Required work:
Would you write out the entries that follow word for word, omitting any images?

[Input material]

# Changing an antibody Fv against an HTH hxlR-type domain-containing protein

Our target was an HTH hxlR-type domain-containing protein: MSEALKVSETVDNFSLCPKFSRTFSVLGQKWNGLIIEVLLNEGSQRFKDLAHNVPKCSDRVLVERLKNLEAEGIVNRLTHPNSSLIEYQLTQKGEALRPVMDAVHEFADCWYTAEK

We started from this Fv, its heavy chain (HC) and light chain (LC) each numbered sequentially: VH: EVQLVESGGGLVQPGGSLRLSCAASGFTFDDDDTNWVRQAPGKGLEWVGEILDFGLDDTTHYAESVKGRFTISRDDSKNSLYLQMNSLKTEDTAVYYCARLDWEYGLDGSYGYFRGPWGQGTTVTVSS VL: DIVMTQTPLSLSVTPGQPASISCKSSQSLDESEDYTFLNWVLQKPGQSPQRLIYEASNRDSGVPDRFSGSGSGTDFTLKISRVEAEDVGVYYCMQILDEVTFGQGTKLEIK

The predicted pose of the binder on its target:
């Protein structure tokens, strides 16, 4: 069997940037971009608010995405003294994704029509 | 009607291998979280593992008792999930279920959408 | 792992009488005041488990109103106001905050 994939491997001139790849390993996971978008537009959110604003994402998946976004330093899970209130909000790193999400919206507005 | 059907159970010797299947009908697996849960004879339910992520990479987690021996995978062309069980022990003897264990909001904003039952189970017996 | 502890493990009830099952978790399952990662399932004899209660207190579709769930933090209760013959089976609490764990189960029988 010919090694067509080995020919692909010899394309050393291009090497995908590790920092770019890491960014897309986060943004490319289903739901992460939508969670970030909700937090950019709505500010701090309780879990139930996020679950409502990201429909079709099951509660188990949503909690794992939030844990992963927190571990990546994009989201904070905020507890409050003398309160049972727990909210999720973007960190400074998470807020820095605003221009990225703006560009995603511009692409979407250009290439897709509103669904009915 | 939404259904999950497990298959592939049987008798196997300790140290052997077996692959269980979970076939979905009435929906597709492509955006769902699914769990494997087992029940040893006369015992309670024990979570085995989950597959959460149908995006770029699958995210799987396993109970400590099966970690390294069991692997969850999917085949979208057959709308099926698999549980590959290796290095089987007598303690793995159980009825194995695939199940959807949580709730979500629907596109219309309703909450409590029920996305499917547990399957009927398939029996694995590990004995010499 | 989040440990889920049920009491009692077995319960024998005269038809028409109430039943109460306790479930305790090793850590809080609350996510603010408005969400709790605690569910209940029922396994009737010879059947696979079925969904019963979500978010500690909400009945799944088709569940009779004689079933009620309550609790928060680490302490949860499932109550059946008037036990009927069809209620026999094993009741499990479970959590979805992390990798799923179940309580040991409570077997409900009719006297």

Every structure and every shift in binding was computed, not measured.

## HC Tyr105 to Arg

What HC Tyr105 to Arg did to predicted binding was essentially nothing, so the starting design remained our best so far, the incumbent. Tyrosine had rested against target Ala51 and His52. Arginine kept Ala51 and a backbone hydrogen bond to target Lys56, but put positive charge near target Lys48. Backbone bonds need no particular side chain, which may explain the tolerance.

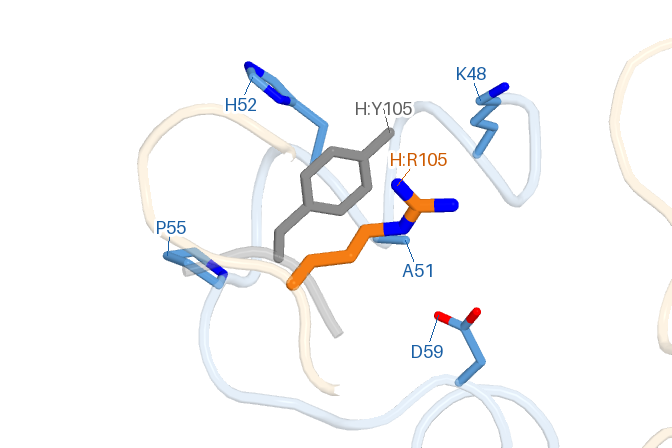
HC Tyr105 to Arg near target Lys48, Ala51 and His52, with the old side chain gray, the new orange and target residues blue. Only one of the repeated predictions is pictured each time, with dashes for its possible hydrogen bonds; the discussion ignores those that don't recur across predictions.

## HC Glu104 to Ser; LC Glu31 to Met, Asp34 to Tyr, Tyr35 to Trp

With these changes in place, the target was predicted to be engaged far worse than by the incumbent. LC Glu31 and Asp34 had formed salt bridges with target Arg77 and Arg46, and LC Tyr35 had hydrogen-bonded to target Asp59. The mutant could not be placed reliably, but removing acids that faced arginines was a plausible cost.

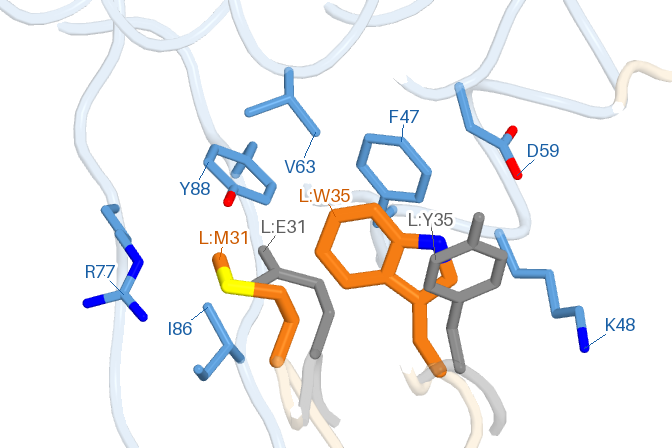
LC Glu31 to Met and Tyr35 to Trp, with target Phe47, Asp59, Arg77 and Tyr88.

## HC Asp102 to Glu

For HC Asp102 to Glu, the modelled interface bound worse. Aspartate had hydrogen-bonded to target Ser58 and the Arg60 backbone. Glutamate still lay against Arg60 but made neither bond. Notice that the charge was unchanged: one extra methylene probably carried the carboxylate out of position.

[/Input material]

Solution to this task:
# Changing an antibody Fv against an HTH hxlR-type domain-containing protein

Our target was an HTH hxlR-type domain-containing protein: MSEALKVSETVDNFSLCPKFSRTFSVLGQKWNGLIIEVLLNEGSQRFKDLAHNVPKCSDRVLVERLKNLEAEGIVNRLTHPNSSLIEYQLTQKGEALRPVMDAVHEFADCWYTAEK

We started from this Fv, its heavy chain (HC) and light chain (LC) each numbered sequentially: VH: EVQLVESGGGLVQPGGSLRLSCAASGFTFDDDDTNWVRQAPGKGLEWVGEILDFGLDDTTHYAESVKGRFTISRDDSKNSLYLQMNSLKTEDTAVYYCARLDWEYGLDGSYGYFRGPWGQGTTVTVSS VL: DIVMTQTPLSLSVTPGQPASISCKSSQSLDESEDYTFLNWVLQKPGQSPQRLIYEASNRDSGVPDRFSGSGSGTDFTLKISRVEAEDVGVYYCMQILDEVTFGQGTKLEIK

The predicted pose of the binder on its target:
């Protein structure tokens, strides 16, 4: 069997940037971009608010995405003294994704029509 | 009607291998979280593992008792999930279920959408 | 792992009488005041488990109103106001905050 994939491997001139790849390993996971978008537009959110604003994402998946976004330093899970209130909000790193999400919206507005 | 059907159970010797299947009908697996849960004879339910992520990479987690021996995978062309069980022990003897264990909001904003039952189970017996 | 502890493990009830099952978790399952990662399932004899209660207190579709769930933090209760013959089976609490764990189960029988 010919090694067509080995020919692909010899394309050393291009090497995908590790920092770019890491960014897309986060943004490319289903739901992460939508969670970030909700937090950019709505500010701090309780879990139930996020679950409502990201429909079709099951509660188990949503909690794992939030844990992963927190571990990546994009989201904070905020507890409050003398309160049972727990909210999720973007960190400074998470807020820095605003221009990225703006560009995603511009692409979407250009290439897709509103669904009915 | 939404259904999950497990298959592939049987008798196997300790140290052997077996692959269980979970076939979905009435929906597709492509955006769902699914769990494997087992029940040893006369015992309670024990979570085995989950597959959460149908995006770029699958995210799987396993109970400590099966970690390294069991692997969850999917085949979208057959709308099926698999549980590959290796290095089987007598303690793995159980009825194995695939199940959807949580709730979500629907596109219309309703909450409590029920996305499917547990399957009927398939029996694995590990004995010499 | 989040440990889920049920009491009692077995319960024998005269038809028409109430039943109460306790479930305790090793850590809080609350996510603010408005969400709790605690569910209940029922396994009737010879059947696979079925969904019963979500978010500690909400009945799944088709569940009779004689079933009620309550609790928060680490302490949860499932109550059946008037036990009927069809209620026999094993009741499990479970959590979805992390990798799923179940309580040991409570077997409900009719006297």

Every structure and every shift in binding was computed, not measured.

## HC Tyr105 to Arg

What HC Tyr105 to Arg did to predicted binding was essentially nothing, so the starting design remained our best so far, the incumbent. Tyrosine had rested against target Ala51 and His52. Arginine kept Ala51 and a backbone hydrogen bond to target Lys56, but put positive charge near target Lys48. Backbone bonds need no particular side chain, which may explain the tolerance.

HC Tyr105 to Arg near target Lys48, Ala51 and His52, with the old side chain gray, the new orange and target residues blue. Only one of the repeated predictions is pictured each time, with dashes for its possible hydrogen bonds; the discussion ignores those that don't recur across predictions.

## HC Glu104 to Ser; LC Glu31 to Met, Asp34 to Tyr, Tyr35 to Trp

With these changes in place, the target was predicted to be engaged far worse than by the incumbent. LC Glu31 and Asp34 had formed salt bridges with target Arg77 and Arg46, and LC Tyr35 had hydrogen-bonded to target Asp59. The mutant could not be placed reliably, but removing acids that faced arginines was a plausible cost.

LC Glu31 to Met and Tyr35 to Trp, with target Phe47, Asp59, Arg77 and Tyr88.

## HC Asp102 to Glu

For HC Asp102 to Glu, the modelled interface bound worse. Aspartate had hydrogen-bonded to target Ser58 and the Arg60 backbone. Glutamate still lay against Arg60 but made neither bond. Notice that the charge was unchanged: one extra methylene probably carried the carboxylate out of position.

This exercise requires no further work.